Борис Парамонов на радио "Свобода" 2012 (январь) - 2013 (май) | страница 96




    Дальнейшее понятно. Матрос, как представитель трудящихся классов, ничуть не растерялся: и хижину смастерил из веток и листьев, и рыбы наловил на какие-то сучки, и костер развел, тем более что спички были. Дамочка и тут принялась на него покрикивать, уверенная в незыблемости их иерархического неравенства. Но не тут-то было: матрос отвечает ей великолепным презрением и готов ей покровительствовать только в случае полной и безоговорочной капитуляции. В мире природы рушатся искусственные конвенции социальной культуры и восстанавливается естественный порядок. Но при этом естественный человек отнюдь не добр, как полагали Руссо и Толстой, а ровно наоборот: в нем проявляется хищный зверь, лишенный каких-либо высокочтимых добродетелей. А это уже де Сад или, если угодно, Гоббс: война всех против всех. Надо ли удивляться, что Марианджела Мелато оказалась в полном подчинении у Джанкарло Джанини, в том числе сексуальном. Но это еще не всё: пикантность ситуации в том, что ей такое положение нравится, она не только любит, но обоготворяет своего господина, внося весомый и зримый аргумент в старинный тезис о женщинах как рабынях мужчин.

    Вот за этот месседж и обозлились на Лину Вертмюллер феминистки. Это очень некорректный политически фильм. Но он целит не только в феминизм, но и в левую мифологию.
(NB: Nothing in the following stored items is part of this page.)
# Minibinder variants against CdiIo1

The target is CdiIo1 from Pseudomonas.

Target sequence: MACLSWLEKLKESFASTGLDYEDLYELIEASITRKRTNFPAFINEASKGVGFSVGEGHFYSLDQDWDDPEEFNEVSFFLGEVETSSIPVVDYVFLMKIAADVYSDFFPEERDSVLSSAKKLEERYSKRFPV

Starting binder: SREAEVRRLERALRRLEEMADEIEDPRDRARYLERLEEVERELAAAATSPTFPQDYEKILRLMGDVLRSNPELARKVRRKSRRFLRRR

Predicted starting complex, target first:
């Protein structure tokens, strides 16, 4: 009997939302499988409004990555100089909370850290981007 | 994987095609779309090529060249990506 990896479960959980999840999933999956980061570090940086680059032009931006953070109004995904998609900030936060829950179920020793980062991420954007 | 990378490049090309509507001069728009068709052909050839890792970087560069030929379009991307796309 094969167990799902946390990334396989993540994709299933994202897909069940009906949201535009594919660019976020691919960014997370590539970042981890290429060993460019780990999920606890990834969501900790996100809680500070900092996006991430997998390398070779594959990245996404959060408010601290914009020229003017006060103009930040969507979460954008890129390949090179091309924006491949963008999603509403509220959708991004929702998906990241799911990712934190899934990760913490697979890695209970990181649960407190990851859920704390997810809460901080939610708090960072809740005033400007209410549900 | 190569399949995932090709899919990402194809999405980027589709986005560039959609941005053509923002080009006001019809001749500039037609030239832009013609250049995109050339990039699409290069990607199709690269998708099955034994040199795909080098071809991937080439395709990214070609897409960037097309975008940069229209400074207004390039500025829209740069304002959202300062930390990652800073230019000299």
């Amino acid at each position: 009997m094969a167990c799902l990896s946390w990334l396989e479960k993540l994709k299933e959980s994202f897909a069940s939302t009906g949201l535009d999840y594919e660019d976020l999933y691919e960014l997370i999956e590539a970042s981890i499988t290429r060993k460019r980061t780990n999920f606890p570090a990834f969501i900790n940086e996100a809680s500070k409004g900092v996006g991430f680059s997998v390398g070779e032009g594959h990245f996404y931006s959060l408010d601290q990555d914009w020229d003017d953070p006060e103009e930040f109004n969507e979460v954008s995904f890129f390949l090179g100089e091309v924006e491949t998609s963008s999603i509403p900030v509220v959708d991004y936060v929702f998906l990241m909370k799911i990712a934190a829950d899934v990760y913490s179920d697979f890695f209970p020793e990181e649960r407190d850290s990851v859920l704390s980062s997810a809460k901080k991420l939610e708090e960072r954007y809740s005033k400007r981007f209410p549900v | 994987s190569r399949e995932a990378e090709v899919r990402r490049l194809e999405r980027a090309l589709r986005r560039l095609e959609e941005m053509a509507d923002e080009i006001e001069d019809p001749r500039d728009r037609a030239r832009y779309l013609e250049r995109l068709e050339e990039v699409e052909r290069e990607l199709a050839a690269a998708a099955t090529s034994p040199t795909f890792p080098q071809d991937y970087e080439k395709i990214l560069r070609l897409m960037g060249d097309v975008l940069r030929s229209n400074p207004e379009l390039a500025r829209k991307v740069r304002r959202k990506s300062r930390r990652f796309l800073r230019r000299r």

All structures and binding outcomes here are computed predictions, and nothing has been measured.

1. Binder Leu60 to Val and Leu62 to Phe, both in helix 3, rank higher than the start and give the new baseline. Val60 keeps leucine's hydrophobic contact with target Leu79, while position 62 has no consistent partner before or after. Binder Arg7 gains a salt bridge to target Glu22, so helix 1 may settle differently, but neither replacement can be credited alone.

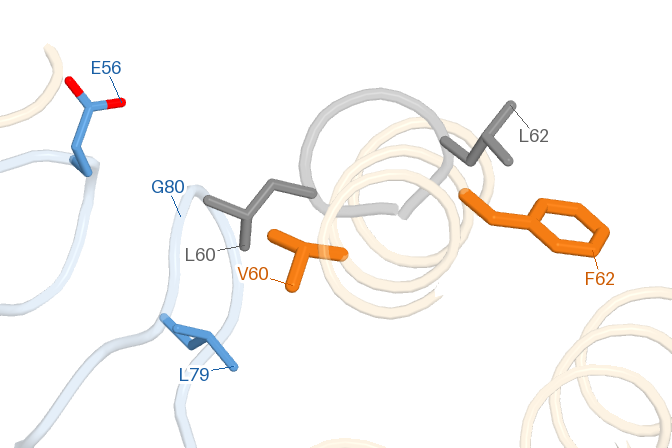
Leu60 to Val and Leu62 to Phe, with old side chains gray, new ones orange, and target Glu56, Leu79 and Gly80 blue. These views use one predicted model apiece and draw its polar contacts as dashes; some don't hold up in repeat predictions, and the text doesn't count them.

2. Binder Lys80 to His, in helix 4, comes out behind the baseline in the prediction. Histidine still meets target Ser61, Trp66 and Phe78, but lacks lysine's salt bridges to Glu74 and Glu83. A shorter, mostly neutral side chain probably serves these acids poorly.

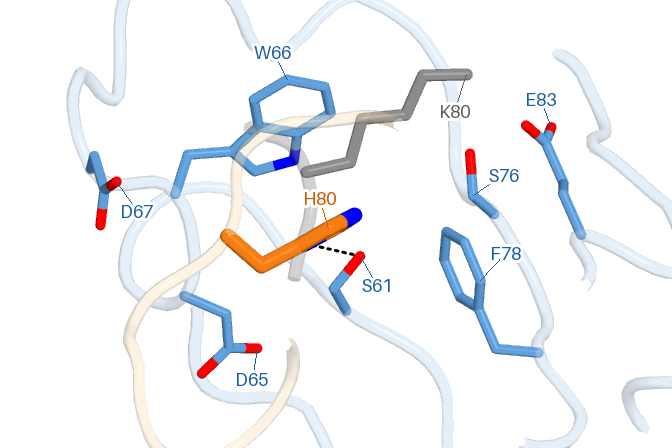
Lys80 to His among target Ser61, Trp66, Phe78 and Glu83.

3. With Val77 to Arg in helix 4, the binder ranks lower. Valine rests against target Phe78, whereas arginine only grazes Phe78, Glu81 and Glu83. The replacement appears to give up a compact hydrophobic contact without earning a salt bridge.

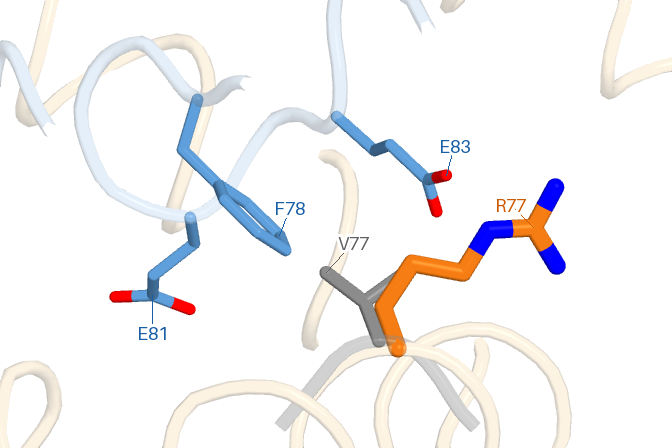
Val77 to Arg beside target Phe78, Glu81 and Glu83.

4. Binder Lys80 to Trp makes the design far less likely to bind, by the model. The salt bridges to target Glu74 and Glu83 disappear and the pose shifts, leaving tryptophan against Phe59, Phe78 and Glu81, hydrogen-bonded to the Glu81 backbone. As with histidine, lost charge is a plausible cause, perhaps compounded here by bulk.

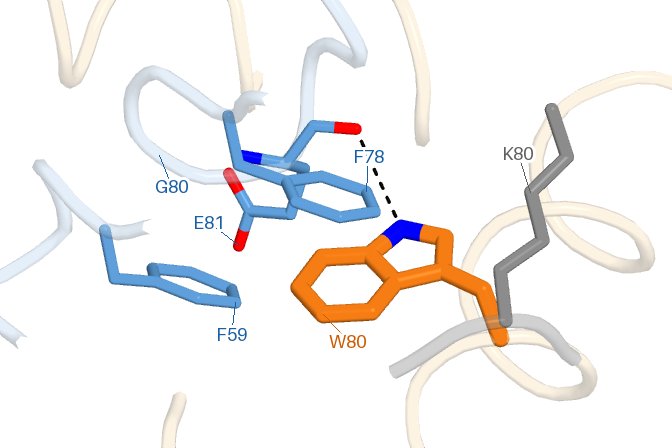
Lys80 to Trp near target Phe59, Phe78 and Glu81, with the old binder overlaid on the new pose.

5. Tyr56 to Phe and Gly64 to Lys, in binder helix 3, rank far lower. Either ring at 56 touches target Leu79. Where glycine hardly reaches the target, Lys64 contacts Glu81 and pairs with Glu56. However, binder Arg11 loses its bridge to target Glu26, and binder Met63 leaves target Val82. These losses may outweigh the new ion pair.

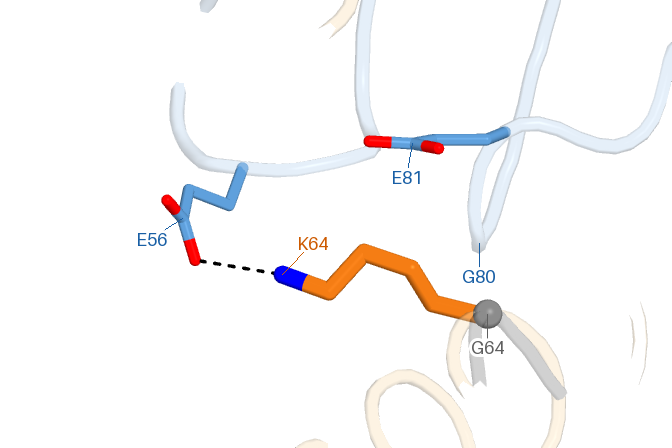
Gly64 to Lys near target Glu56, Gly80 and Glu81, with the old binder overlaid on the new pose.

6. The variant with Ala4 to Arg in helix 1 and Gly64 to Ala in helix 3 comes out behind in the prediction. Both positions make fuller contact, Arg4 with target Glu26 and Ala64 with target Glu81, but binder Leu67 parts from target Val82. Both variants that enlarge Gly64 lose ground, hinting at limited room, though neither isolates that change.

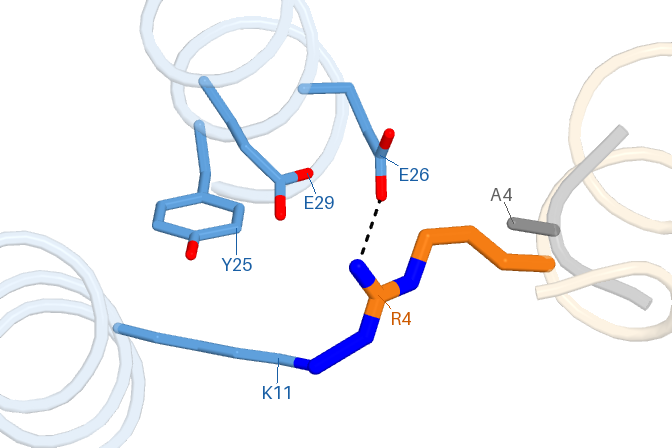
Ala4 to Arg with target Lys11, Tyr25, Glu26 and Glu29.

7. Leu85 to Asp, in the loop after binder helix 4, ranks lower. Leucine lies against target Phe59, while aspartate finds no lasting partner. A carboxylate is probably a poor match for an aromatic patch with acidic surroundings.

Матрос Джанини совсем не в восторге от своего господствующего положения, он хочет вернуться в нормальный мир (тот самый, в котором буржуи эксплуатируют трудящихся). Есть в фильме такая сцена. Они развели и постоянно поддерживают костер, чтобы проходящие суда могли их заметить по дыму. И вот однажды, наевшись рыбы, матрос задремал, а дамочка увидела пароход – и тут же затоптала костер: ей не хочется на материк, ей с милым рай и в шалаше. Потом, разомлев в любовных играх, она признается в этом своему господину – и какую же выволочку он ей устраивает!


    Есть еще одна сцена, о которой нельзя не вспомнить. Марианджела что-то нашептывает Джанкарло (мы не слышим что), предлагая какой-то вариант любовных утех. Поняв, в чем дело, Джанини возмущается: ну и придумают эти буржуи!


    Эта ироническая идиллия кончается, затерянных в море находят, и восстанавливается цивилизационный порядок. Невольные любовники понимают, что к прошлому возврата нет. Дамочка грустит, матрос тоже вроде как печален, но его жена, смекнув, в чем дело, в чисто итальянском фуриозо расцарапывает ему физиономию. Никакого рая нет, никакого золотого века не было, а живи, человек, как живешь – в культурном строе, предполагающем, если говорить скромно, разделение труда, а если пышно – социальную иерархию.